* **Records contained in a dataset**
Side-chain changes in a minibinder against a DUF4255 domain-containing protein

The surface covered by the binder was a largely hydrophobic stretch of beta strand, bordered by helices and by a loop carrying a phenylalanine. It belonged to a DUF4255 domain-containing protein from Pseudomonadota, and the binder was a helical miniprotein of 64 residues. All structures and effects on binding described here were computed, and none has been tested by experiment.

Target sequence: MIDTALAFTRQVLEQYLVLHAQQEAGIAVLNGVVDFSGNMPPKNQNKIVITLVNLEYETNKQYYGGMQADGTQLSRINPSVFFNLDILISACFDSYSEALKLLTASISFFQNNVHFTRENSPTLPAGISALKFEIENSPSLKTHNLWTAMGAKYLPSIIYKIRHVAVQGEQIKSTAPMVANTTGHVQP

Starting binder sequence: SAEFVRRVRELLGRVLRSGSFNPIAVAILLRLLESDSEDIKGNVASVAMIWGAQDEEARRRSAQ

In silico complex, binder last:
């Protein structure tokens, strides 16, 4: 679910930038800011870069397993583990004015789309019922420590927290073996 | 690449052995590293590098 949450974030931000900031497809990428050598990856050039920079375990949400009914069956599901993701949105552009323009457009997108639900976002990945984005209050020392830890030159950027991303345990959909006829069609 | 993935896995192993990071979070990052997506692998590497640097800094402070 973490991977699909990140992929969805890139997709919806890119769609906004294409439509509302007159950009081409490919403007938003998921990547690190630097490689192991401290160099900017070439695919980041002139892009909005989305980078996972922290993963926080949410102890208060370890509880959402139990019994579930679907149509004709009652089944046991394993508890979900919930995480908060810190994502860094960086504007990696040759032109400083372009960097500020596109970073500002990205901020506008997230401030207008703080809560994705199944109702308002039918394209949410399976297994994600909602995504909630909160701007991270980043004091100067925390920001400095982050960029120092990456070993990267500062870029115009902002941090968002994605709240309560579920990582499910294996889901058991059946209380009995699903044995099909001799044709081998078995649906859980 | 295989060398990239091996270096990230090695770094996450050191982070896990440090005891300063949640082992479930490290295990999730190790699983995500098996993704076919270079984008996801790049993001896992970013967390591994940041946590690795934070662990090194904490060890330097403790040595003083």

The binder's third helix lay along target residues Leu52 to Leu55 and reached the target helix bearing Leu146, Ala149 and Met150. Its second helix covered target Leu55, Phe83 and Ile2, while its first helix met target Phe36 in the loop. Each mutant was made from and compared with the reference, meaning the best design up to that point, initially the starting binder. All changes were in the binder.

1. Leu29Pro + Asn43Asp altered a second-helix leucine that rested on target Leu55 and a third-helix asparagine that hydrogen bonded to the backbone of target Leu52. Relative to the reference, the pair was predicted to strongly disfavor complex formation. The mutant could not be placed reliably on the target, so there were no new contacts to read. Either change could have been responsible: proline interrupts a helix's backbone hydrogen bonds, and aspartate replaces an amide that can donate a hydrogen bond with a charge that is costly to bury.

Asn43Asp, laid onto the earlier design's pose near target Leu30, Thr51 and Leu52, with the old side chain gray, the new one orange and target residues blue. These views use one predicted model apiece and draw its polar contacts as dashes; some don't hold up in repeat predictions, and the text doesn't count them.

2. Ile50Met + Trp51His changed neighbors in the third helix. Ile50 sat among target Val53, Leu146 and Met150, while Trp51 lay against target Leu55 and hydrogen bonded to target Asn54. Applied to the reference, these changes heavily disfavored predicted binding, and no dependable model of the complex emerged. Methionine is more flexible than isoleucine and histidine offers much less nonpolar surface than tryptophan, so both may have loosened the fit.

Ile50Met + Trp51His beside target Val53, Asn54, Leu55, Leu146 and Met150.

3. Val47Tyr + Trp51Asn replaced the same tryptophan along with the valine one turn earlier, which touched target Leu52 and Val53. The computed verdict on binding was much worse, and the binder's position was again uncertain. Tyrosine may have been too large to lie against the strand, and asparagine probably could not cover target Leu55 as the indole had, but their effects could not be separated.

* * *

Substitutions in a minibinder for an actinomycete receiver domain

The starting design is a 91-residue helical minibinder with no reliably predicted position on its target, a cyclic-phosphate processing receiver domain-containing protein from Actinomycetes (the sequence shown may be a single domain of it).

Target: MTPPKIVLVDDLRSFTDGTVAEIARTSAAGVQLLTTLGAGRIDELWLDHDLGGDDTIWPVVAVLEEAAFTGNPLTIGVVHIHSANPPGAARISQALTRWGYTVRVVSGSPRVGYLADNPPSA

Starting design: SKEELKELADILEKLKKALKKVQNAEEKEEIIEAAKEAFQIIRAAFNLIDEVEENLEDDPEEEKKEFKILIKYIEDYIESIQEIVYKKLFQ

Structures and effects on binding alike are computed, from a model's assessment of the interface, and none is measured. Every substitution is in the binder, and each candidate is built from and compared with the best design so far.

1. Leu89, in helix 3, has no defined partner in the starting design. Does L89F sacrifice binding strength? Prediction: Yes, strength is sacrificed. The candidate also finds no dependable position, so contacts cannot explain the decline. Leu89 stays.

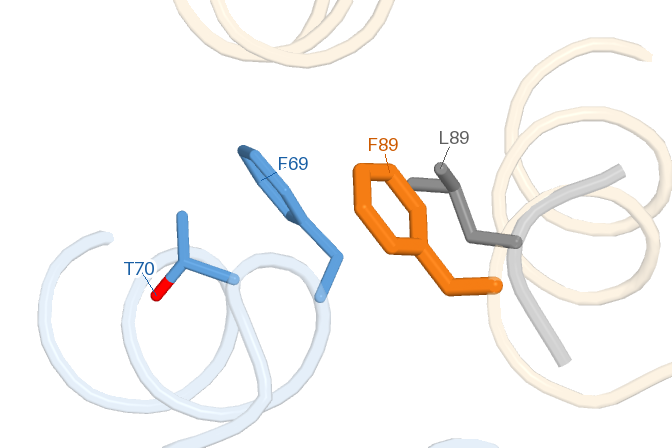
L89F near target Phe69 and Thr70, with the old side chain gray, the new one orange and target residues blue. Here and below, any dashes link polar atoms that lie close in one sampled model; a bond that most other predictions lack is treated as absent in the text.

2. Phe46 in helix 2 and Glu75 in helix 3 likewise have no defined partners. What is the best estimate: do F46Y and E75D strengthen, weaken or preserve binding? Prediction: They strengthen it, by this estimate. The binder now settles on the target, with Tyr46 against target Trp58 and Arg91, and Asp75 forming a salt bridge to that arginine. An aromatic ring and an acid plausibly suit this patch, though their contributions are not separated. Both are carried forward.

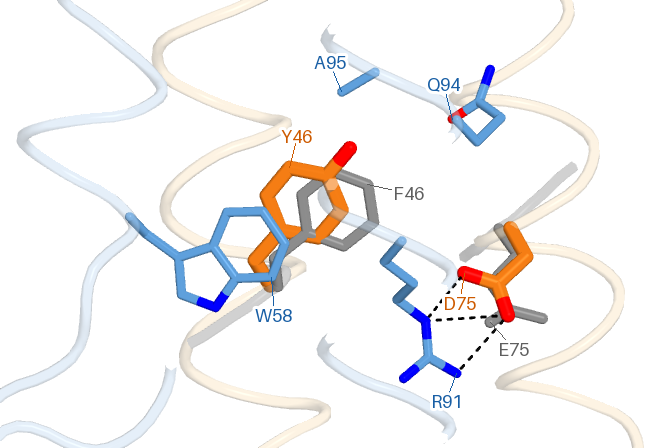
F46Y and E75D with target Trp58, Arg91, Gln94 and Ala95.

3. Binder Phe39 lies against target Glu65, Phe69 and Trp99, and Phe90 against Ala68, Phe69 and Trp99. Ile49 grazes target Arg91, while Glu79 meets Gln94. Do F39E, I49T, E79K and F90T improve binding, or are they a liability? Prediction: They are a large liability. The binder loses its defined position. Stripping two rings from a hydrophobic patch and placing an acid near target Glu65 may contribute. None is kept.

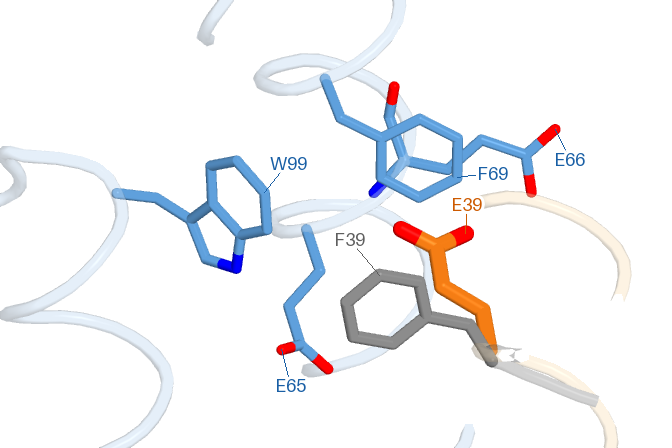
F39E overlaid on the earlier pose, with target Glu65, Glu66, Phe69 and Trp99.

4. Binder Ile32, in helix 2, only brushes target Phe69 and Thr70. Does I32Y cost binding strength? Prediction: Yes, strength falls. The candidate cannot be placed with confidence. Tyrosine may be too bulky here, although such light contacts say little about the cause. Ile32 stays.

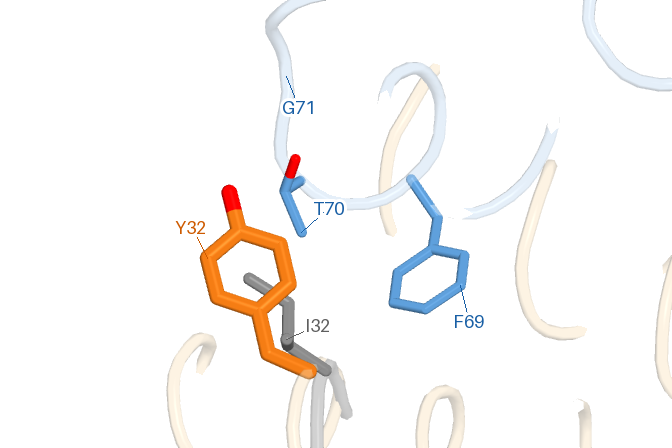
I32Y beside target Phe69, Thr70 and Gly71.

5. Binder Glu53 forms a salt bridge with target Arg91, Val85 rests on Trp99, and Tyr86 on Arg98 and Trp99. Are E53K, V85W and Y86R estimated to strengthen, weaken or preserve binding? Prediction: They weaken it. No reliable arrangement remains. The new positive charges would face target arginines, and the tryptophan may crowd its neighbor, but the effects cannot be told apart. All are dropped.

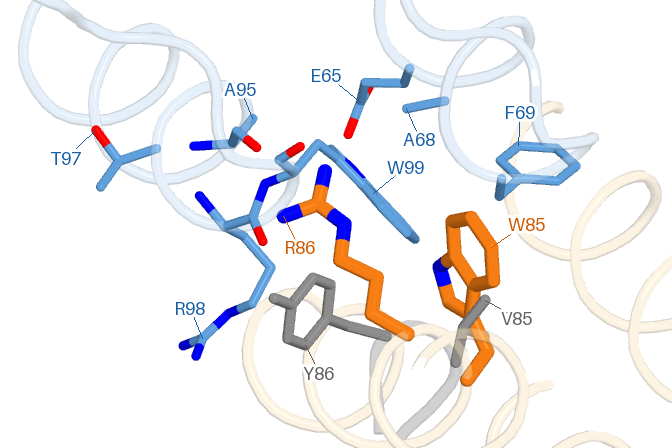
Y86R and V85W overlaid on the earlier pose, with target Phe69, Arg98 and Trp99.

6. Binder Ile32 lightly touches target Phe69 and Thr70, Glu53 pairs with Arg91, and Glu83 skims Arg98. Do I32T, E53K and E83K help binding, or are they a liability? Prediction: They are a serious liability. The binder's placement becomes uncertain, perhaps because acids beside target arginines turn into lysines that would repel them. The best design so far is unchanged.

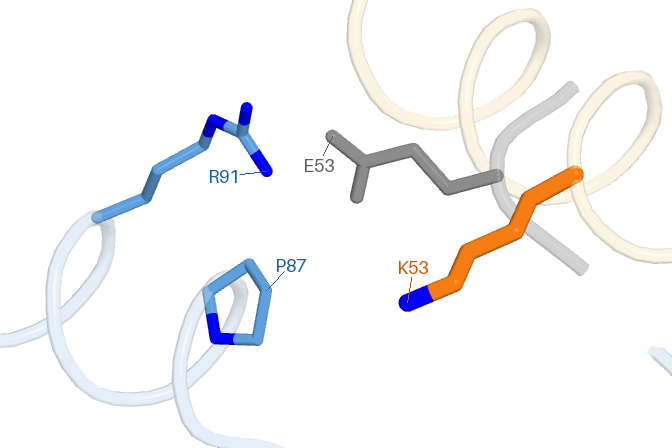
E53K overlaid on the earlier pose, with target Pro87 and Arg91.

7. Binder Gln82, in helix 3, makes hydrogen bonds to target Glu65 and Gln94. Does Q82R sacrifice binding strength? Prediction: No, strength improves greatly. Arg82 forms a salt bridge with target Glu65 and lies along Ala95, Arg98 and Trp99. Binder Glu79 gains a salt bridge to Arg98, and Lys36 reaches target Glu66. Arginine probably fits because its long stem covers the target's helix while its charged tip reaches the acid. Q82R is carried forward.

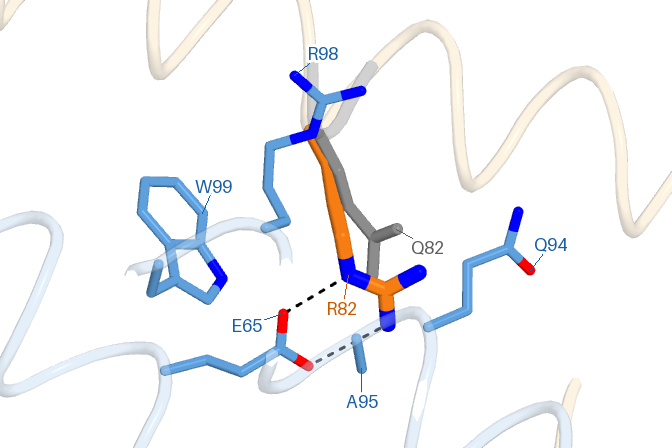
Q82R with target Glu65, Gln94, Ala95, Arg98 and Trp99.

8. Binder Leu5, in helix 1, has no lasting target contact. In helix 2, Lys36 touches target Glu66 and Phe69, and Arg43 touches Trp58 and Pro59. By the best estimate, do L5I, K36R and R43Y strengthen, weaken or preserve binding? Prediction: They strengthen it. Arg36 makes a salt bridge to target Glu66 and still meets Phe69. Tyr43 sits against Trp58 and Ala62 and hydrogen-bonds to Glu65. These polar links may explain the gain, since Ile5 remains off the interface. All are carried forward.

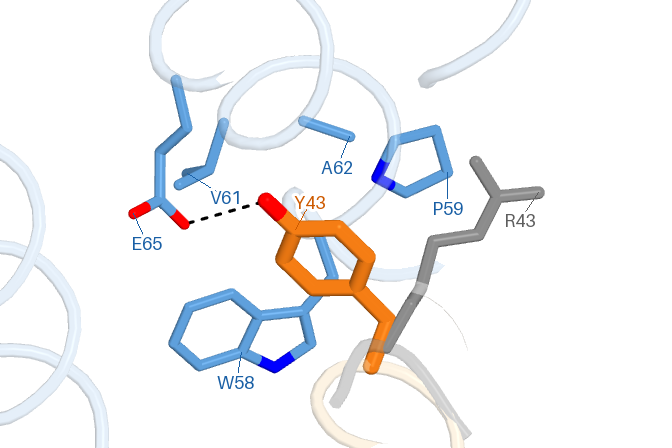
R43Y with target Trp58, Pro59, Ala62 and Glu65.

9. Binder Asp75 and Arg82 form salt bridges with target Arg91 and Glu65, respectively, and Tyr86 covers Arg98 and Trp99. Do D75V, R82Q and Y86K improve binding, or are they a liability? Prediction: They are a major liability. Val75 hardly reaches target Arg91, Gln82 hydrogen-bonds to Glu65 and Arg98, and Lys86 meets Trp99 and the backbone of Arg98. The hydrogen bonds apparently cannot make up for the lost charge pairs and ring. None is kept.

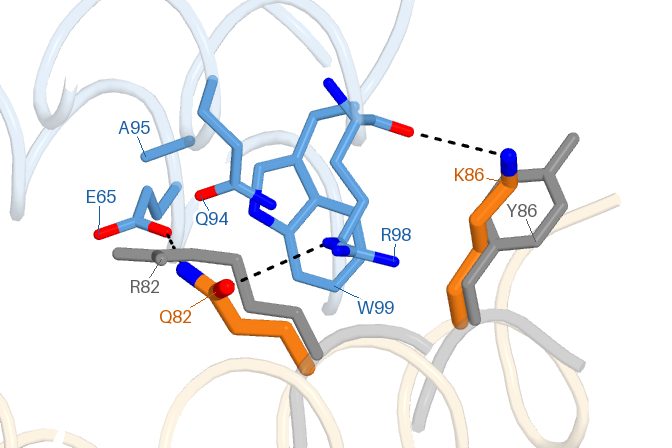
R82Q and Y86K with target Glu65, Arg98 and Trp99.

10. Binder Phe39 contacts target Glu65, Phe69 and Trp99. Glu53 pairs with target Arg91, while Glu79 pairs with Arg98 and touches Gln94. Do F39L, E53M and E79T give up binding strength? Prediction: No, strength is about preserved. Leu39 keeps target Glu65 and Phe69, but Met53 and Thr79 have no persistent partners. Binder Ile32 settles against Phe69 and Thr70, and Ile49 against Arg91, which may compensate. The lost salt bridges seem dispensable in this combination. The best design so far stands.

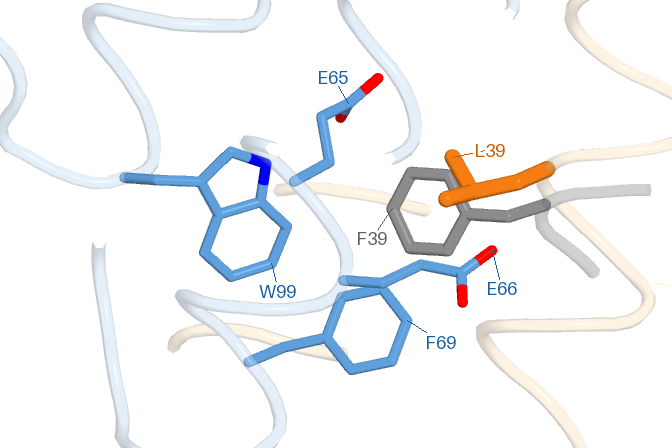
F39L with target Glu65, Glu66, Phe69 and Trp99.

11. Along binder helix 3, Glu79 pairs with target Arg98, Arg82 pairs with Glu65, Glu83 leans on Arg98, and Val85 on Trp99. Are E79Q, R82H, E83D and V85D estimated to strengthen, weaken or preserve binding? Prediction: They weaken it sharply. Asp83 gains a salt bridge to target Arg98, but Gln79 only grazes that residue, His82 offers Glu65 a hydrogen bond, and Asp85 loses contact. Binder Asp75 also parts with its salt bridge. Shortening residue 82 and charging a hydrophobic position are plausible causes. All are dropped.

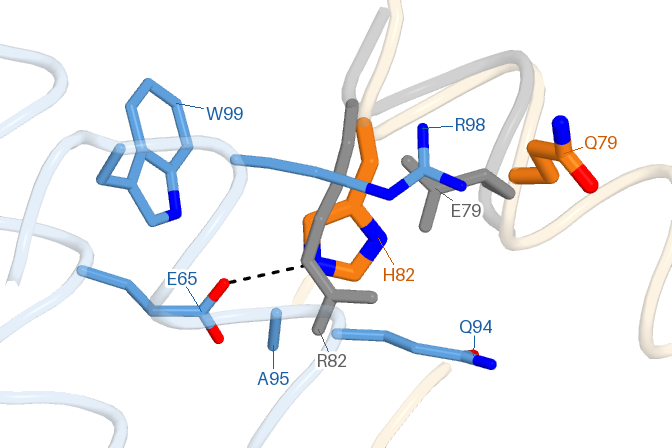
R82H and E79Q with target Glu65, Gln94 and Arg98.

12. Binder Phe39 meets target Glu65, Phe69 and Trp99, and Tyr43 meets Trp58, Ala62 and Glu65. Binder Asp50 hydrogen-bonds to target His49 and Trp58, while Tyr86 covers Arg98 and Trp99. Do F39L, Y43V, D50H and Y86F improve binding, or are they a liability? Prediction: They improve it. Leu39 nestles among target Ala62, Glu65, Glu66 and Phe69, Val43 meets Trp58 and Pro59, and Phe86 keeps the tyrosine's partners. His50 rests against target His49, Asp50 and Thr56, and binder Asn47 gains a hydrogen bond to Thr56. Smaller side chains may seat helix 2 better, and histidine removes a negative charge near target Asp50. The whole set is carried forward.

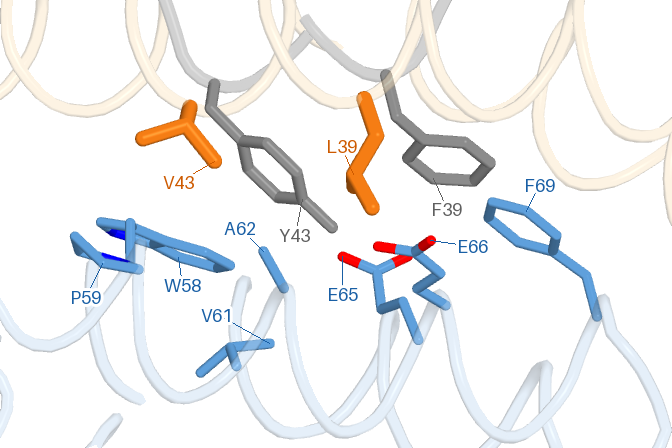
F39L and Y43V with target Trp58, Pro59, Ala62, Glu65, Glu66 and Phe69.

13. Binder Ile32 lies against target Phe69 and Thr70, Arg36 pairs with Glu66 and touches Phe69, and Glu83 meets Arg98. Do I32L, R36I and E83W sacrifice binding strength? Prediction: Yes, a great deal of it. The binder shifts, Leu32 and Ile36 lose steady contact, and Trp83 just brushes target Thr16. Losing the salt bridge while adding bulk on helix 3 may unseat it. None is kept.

--

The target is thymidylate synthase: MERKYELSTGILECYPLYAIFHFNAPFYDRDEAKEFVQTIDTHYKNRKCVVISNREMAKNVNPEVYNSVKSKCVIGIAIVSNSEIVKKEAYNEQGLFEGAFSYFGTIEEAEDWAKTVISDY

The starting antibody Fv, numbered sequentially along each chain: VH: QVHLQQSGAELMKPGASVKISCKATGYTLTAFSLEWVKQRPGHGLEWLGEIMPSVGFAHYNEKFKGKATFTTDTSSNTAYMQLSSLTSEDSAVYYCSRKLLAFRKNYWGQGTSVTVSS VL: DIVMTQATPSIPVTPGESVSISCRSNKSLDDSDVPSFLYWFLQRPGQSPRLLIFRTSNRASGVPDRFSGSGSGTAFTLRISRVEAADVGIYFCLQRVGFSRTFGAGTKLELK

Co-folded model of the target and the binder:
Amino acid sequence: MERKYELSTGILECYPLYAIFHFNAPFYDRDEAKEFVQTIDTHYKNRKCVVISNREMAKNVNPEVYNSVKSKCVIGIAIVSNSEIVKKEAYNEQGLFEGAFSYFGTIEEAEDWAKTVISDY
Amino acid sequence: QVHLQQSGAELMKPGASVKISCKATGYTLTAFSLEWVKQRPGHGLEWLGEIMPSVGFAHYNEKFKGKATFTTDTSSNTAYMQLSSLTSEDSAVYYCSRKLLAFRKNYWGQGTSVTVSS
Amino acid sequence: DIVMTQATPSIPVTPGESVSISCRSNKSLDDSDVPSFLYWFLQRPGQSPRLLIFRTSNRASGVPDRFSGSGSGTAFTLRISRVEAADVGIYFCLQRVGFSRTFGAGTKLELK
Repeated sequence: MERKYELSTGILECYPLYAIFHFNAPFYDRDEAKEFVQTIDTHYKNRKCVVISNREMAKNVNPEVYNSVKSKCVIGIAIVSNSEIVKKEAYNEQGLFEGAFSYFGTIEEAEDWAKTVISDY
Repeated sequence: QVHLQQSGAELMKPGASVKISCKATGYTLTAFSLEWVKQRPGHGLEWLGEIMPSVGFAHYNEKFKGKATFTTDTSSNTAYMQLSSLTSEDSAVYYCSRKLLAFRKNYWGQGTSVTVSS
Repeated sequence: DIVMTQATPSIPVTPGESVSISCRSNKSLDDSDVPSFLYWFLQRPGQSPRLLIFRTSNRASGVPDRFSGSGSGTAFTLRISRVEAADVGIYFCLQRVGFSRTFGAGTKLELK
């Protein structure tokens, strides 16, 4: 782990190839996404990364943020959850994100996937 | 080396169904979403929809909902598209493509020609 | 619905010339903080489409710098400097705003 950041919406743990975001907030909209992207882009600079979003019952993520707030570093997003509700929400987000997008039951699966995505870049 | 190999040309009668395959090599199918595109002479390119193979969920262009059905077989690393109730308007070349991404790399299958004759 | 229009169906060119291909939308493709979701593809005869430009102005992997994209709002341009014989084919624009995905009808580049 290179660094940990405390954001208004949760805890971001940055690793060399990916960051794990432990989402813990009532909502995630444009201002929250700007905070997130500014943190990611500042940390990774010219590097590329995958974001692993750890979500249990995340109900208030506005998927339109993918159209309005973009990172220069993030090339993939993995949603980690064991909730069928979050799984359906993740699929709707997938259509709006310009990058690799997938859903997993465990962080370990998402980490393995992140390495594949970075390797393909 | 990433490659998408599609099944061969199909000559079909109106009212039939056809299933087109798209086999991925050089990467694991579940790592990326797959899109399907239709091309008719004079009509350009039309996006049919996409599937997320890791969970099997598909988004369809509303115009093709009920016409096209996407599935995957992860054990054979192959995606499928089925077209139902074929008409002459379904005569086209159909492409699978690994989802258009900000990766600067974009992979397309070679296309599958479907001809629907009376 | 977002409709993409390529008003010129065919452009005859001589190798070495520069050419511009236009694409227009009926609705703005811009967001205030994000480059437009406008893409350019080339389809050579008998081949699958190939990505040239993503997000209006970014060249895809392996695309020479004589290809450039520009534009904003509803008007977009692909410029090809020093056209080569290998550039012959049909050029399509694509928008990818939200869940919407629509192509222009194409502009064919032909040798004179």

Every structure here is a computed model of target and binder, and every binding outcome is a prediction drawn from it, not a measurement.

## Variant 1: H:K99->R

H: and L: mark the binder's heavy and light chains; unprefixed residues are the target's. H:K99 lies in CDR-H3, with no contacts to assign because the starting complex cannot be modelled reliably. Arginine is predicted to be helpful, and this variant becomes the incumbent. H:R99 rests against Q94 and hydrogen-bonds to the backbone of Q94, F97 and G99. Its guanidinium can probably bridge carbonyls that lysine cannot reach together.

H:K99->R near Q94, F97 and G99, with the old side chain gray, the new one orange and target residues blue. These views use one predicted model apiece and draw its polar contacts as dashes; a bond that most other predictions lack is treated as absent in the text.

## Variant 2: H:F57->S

* **Required action**
Nothing except the lines from the one containing "R43Y with target" through the one containing "R82Q and Y86K with" should appear in the answer, exactly as above and without pictures.

* **Answer to this exercise**
R43Y with target Trp58, Pro59, Ala62 and Glu65.

9. Binder Asp75 and Arg82 form salt bridges with target Arg91 and Glu65, respectively, and Tyr86 covers Arg98 and Trp99. Do D75V, R82Q and Y86K improve binding, or are they a liability? Prediction: They are a major liability. Val75 hardly reaches target Arg91, Gln82 hydrogen-bonds to Glu65 and Arg98, and Lys86 meets Trp99 and the backbone of Arg98. The hydrogen bonds apparently cannot make up for the lost charge pairs and ring. None is kept.

R82Q and Y86K with target Glu65, Arg98 and Trp99.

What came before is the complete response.